Words like “synergy” and “interplay” are thrown around pretty liberally when discussing compatible jazz musicians, but with Cedar Walton and Billy Higgins this took on another level of meaning. It is difficult to reconcile the notion that they were not somehow plugged into the same brain, so uncanny is their coordination on virtually every level. My job as a music educator is to explain stuff, but I have about as little capacity to explain this level of interplay as I do to explain true love in purely scientific terms.
Wrapping up my Cedar tributes (and my lists, having recently devoted Top 10s to each of these men without the other), here are 10 highlights among the dozens and dozens of tracks these two collaborated on that have been essential to the development of my own musical conception.
1 ) “I Din’t Know What Time It Was” (from St. Thomas by the Sweet Basil Trio)
Cedar and Billy are joined on this sublimely swinging and well-developed live performance by the great Ron Carter on bass.
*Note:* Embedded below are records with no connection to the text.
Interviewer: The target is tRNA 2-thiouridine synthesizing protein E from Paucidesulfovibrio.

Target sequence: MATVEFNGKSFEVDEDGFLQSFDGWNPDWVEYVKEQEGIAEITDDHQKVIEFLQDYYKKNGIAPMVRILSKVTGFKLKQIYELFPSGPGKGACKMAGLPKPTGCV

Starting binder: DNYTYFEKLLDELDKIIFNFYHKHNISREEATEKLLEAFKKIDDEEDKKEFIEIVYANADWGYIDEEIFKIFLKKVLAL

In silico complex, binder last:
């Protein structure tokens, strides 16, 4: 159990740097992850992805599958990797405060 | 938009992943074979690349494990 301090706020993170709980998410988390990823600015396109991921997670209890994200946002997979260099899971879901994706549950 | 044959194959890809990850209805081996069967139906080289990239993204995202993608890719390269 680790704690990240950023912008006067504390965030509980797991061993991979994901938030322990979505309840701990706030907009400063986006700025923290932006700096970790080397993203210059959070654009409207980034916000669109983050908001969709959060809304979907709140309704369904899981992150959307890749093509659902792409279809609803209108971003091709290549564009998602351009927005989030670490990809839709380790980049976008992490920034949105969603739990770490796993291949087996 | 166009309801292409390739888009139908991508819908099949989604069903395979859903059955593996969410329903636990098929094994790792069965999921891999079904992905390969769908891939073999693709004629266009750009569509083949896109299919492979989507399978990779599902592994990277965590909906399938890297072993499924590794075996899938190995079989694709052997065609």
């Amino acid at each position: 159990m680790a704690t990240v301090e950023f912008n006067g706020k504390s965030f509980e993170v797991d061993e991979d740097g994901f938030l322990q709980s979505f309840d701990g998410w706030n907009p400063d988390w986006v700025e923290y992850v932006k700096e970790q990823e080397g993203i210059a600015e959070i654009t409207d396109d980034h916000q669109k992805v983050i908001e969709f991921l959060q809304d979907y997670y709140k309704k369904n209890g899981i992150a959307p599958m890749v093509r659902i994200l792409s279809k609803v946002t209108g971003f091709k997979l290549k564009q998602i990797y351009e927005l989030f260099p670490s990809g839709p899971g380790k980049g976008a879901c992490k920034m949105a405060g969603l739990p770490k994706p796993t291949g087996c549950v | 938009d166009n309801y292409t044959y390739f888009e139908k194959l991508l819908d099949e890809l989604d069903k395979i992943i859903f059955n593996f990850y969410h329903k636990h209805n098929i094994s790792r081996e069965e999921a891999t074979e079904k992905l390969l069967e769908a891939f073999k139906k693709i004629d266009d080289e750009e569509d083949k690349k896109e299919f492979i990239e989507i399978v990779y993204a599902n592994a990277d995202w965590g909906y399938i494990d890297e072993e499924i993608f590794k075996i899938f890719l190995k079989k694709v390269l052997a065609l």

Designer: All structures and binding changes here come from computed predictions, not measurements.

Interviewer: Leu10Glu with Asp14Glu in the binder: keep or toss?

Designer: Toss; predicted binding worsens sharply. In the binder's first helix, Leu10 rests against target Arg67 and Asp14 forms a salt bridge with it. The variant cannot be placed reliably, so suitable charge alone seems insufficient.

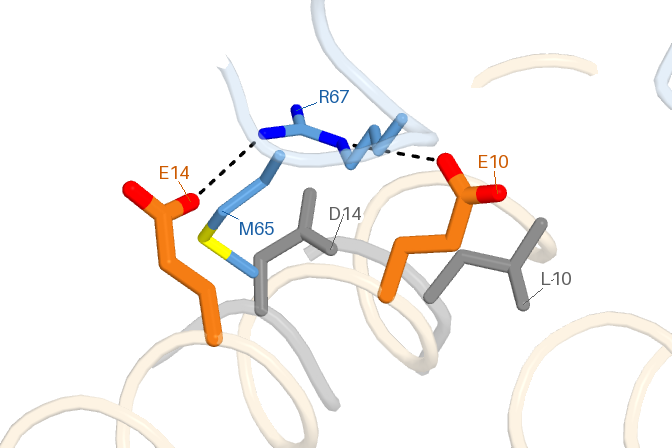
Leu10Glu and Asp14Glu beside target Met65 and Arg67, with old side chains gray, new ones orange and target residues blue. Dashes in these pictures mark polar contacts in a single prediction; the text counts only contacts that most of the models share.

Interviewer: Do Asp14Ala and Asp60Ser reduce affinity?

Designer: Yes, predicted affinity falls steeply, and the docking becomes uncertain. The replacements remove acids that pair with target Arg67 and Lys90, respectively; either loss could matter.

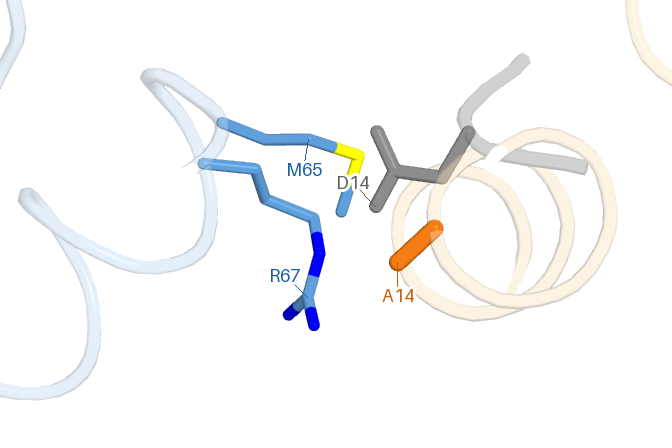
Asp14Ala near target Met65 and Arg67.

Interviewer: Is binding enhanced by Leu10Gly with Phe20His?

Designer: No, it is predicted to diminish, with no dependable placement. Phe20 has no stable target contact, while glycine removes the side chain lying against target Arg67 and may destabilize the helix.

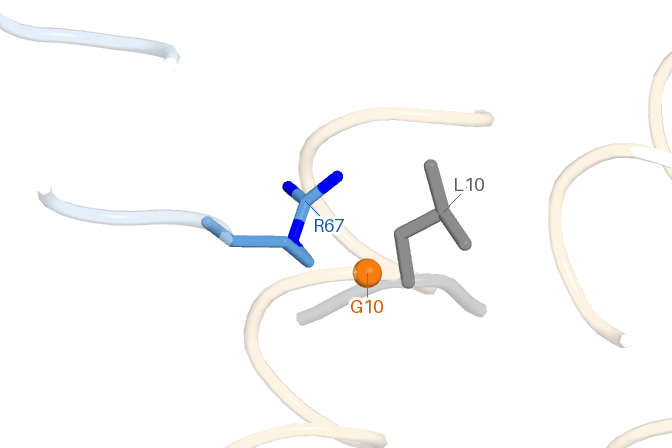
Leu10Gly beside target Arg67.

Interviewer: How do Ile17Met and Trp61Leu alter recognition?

If you doubt my “plugged into the same brain” hypothesis, listen to this and then try to formulate a credible argument to the contrary. It is also difficult to reconcile that this album, one of the greatest jazz trio sessions of the last 30 years, isn’t readily available, but you can still find it on CD, albeit likely used. What are you waiting for?
2 ) “Shadow of Your Smile” (from The In Sound by Eddie Harris)
This was Cedar and Billy’s first record date together (in a rhythm section, as above, with Ron Carter) but you wouldn’t know it from listening. I’ve said it before, but this is one of the most swinging performances in recorded history, and I’ll stand by that statement ‘til the end!
3 ) “Bolivia” (from Eastern Rebellion by Eastern Rebellion, sometimes issued under Cedar’s name)
The first incarnation of the great quartet Eastern Rebellion featured saxophonist George Coleman and bassist Sam Jones, both of whom are well-featured on the original recording of one of Cedar’s best-loved compositions.
4 ) “Satin Doll” (from The Trio, Vol. 1 by Cedar Walton)
“The Trio” in this case refers to these two plus David Williams on bass, and my goodness did these three (and David and Cedar after Billy’s passing) have a wonderful rapport. This performance, like so many of the standards they played together, sounds simultaneously extemporaneous and meticulously planned. I don’t really know how both can be true simultaneously, but that’s the way it is.
5 ) “Soweto” (from Soweto by Billy Higgins)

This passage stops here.